The original version of this was published September 27, 2002, in the Moscow Times.
Last week, we explored the extremist texts underlying the Bush Regime's maniacal foreign policy: the PNAC plans for global dominance. On the very day that column was published, George W. Bush made these dreams the official "National Security Strategy" of the United States.
In many ways, this bellicose document represents the final twinning of Bush and his shadow, Osama bin Laden. There has always been a remarkable symmetry between these two sons of privilege: pampered, high-living wastrels in their youths, each coasting on his father's name and money, then turning to a grim fundamentalism with simplistic creeds that overpowered their humanity.
Both believe you must strike your perceived enemies, without provocation, before they strike you. Both accept that innocent people will die in these "pre-emptive attacks," but consider it an acceptable price to pay for combating "evil." Both utterly reject the way of peace – unless it's the peace of the conqueror, the bold warrior who serves God with the sword: "The only path to safety is the path of action." (Which man said that? Hint: he doesn't live in a cave.) Finally, both believe there is only one acceptable vision of reality, and both are willing – no, eager – to impose that vision by force.
Now, this dark fraternity finds "legitimate" expression in the new security strategy.

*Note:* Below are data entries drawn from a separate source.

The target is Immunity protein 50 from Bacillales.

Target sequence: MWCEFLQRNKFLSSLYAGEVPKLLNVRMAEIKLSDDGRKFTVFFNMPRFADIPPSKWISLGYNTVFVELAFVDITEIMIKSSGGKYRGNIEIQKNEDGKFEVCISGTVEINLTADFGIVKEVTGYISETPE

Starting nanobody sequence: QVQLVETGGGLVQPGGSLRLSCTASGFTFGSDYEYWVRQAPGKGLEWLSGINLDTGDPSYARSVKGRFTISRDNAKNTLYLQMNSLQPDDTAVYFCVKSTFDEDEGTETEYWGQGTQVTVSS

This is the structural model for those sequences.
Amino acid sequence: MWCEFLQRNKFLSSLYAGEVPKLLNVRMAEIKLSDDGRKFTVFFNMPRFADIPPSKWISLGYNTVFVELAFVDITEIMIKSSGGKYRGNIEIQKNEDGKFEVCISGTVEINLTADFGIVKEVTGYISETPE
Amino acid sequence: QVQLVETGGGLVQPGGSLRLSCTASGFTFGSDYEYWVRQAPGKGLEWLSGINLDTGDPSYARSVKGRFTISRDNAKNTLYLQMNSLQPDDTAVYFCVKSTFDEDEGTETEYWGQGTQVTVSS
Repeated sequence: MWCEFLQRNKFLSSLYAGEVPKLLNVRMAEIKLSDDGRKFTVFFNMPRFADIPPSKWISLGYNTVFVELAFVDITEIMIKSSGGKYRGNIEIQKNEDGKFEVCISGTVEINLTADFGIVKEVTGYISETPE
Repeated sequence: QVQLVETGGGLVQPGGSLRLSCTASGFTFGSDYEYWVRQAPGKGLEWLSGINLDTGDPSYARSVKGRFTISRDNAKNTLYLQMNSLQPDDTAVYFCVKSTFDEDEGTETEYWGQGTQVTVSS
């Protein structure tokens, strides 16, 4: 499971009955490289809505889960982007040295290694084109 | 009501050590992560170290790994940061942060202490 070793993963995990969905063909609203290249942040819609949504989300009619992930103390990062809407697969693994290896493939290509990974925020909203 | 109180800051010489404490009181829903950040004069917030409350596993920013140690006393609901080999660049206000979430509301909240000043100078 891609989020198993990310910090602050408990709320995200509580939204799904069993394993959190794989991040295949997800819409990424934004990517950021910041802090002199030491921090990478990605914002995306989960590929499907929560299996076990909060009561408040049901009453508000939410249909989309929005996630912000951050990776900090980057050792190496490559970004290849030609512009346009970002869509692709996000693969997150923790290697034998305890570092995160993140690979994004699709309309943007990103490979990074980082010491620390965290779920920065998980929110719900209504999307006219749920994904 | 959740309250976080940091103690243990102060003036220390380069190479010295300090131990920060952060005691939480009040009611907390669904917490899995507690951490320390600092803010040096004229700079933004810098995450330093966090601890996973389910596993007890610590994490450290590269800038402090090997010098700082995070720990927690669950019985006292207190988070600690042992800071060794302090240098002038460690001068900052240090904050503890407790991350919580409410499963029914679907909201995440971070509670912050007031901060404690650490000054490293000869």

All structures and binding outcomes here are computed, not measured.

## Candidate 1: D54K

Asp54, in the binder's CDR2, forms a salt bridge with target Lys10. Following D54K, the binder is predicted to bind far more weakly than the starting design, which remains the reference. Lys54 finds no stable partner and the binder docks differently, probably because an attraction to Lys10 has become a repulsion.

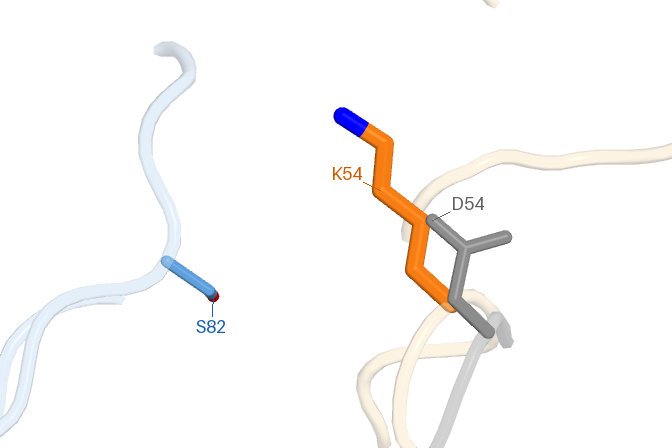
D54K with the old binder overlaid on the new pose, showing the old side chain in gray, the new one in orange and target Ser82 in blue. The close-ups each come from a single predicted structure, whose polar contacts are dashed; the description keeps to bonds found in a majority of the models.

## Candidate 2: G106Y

Bush begins with a grandiose flourish, proclaiming that, in all of Creation, there is but "a single sustainable model for national success." That model, needless to say, turns out to be the rarefied world of the American elite at the turn of the 21st century, where the wealthy must never be encumbered in any way by restrictions of law, regulation, popular will, morality or common sense. Air, earth, water and sky must be laid bare to exploitation by the powerful, whose investments are guaranteed by the military might of the state.

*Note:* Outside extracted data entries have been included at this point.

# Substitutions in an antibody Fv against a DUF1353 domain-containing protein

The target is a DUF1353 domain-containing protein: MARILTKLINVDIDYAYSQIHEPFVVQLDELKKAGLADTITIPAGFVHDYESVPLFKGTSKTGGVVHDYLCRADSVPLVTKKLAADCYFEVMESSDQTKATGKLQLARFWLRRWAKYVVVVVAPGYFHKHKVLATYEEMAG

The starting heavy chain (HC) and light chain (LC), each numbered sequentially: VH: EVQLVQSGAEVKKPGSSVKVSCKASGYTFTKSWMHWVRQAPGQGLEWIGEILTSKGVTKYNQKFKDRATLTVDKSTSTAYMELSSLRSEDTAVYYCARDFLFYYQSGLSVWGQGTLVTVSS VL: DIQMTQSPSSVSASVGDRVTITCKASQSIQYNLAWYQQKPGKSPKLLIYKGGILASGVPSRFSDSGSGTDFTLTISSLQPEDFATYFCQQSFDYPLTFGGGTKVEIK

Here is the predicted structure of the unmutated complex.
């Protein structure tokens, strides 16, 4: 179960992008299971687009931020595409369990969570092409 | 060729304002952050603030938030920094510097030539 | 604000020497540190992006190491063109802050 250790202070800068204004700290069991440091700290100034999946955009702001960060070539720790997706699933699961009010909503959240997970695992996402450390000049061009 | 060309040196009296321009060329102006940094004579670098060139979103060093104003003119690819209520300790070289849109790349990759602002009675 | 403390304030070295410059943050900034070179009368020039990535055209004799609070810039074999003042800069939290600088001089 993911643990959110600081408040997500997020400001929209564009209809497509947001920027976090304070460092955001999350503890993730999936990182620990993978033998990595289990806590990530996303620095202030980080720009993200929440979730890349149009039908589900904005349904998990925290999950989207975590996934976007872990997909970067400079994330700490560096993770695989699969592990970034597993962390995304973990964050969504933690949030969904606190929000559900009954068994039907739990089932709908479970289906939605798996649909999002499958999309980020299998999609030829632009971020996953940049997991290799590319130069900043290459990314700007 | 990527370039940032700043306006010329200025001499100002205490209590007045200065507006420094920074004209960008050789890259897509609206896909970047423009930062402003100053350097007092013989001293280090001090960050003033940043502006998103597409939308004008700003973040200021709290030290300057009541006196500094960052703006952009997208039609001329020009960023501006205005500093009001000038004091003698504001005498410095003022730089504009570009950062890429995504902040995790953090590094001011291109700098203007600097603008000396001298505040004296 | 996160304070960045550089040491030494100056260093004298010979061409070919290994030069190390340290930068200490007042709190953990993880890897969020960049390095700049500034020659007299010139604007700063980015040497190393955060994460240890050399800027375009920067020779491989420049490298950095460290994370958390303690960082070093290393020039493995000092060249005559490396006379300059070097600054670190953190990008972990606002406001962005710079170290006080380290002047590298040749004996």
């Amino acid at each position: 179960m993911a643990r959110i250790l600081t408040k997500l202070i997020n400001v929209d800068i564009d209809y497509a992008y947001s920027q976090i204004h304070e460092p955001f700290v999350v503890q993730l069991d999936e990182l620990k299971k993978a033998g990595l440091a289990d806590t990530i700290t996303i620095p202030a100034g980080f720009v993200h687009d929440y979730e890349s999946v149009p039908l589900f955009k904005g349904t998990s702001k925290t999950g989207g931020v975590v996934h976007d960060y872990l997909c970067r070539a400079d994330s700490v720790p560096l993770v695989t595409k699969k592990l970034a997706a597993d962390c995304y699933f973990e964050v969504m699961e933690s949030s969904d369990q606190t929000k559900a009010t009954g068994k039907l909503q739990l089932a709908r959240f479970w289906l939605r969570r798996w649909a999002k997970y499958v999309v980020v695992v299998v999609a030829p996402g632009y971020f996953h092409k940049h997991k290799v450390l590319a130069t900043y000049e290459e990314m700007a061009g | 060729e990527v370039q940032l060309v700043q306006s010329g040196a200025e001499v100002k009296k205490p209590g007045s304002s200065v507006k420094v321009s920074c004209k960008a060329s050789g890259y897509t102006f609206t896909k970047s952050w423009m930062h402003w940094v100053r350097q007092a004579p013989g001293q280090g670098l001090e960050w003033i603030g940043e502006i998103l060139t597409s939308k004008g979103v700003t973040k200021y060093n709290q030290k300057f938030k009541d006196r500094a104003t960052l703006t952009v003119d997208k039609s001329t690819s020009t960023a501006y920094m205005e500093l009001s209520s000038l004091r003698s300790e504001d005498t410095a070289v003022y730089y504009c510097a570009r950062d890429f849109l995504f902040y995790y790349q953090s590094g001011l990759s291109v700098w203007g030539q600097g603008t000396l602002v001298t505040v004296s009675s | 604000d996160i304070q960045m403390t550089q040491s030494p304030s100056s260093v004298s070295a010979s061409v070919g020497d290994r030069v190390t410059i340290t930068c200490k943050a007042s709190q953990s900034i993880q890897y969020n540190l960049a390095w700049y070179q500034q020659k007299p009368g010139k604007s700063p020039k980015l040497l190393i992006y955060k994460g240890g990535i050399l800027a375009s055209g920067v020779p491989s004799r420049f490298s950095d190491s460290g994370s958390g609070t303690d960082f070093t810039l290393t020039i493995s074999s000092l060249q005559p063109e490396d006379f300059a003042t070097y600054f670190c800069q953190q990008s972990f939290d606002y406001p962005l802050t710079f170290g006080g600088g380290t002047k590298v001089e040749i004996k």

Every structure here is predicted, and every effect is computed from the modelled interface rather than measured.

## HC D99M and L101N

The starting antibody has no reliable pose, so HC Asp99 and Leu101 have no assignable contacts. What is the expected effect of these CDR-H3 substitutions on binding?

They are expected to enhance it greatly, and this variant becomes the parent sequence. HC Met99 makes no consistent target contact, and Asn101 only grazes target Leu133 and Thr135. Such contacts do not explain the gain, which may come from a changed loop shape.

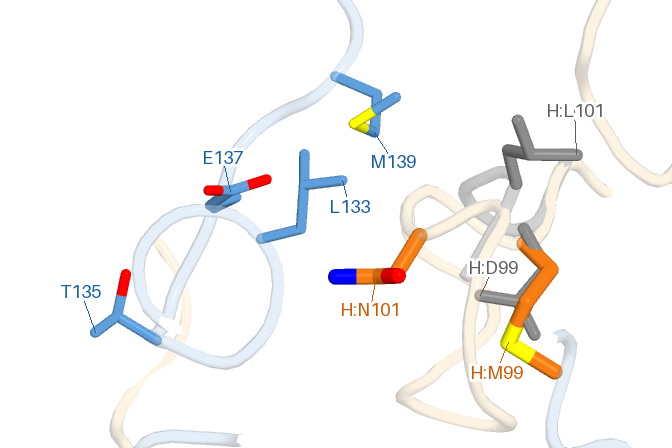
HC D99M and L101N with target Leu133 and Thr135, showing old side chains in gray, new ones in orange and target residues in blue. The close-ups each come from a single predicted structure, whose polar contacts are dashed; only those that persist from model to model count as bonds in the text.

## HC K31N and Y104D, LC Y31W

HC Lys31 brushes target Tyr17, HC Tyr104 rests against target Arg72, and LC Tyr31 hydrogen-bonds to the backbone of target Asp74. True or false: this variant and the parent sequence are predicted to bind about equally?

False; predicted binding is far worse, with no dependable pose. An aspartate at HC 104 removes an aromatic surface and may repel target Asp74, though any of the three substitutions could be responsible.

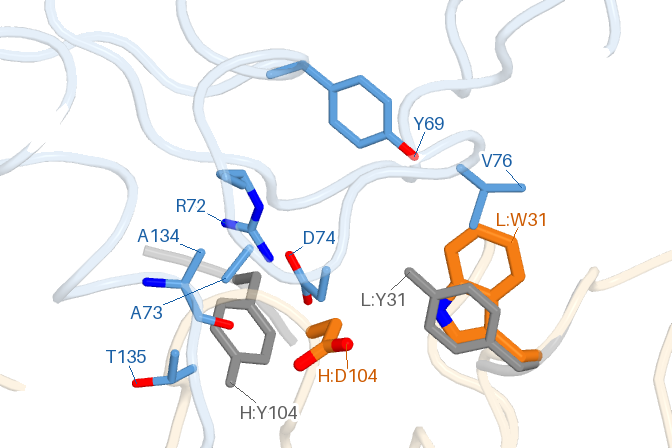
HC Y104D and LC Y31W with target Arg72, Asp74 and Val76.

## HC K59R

Bush not only recommends this model to others, he insists they follow it, or else they'll be ranged with those who "reject basic human values and hate the United States" – an act of apostasy that makes them targets for "the path of action." In any case, no country, friend or foe, will be allowed to pursue even the "hope of surpassing or equaling the power of the United States," says Bush. How will they be dissuaded from such a foolish course? Simple – by "the unparalleled strength of the United States armed forces and their forward presence" throughout the globe.
Naturally, this bristling military occupation of the earth will not be carried out for "unilateral advantage," but only to advance "human freedom." What is freedom? Here is Bush's definition, with some slight exegesis.
Freedom, Bush says, means people can "say what they think" – unless of course they criticize the Regime and its allies too harshly or demonstrate against the president or speak with a strange accent in a Georgia restaurant, in which case they will be denounced as terrorists, fired from their jobs, arrested for stepping out of officially circumscribed "free speech zones," or chased down the Florida highways by Jeb Bush's stormtroopers, all of which happened recently in the heartland of the "single sustainable model."
Freedom, Bush says, means people can "choose who will govern them" – unless of course they choose the wrong person, as the American people did in 2000, in which case a better leader will be appointed for them.
Freedom, Bush says, means people can "worship as they please" – unless of course, they worship a god who calls for the wrong kind of holy war, or a god who enjoys the sacrament of ganja, or a god who denounces the rich, demanding that we give everything to the poor and live in common, or a god who promotes polygamy or blesses homosexual marriage or does anything that offends the sensibilities or threatens the privileges of the Single Sustainables.
Freedom, Bush says, means people can "educate their children, male and female" – unless, of course, you want to educate them about sex or evolution or the history of all the crimes that governments have committed in their name.
Freedom, Bush says, means people can "own property" – if they can afford it, that is, or unless some rich wastrel wants to, say, build a baseball stadium on it, or drill for oil under it, or put a military base on it, in which case it will be taken away.
Freedom, Bush says, means people can "enjoy the benefits of their labor" – unless, of course, they have unionized in order to procure these benefits, in which case they can be fired or beaten or killed, as happens every day in countries employing the "single sustainable model."
"These values of freedom," Bush says, "are right and true for every person, in every society" – except, of course, when they are not, and always exempting those countries (such as Pakistan, Saudi Arabia, China, Colombia, etc. etc.) that repress and/or murder their own people but don't interfere unduly with the profits of the Bush family and the other Sustainables.
Tellingly, Bush's list of basic freedoms contains no right of privacy, no inviolability of person, no right to information about government actions, no right of redress for wrongs inflicted by the powerful, nor a host of other freedoms once considered essential to the liberty of an independent citizen.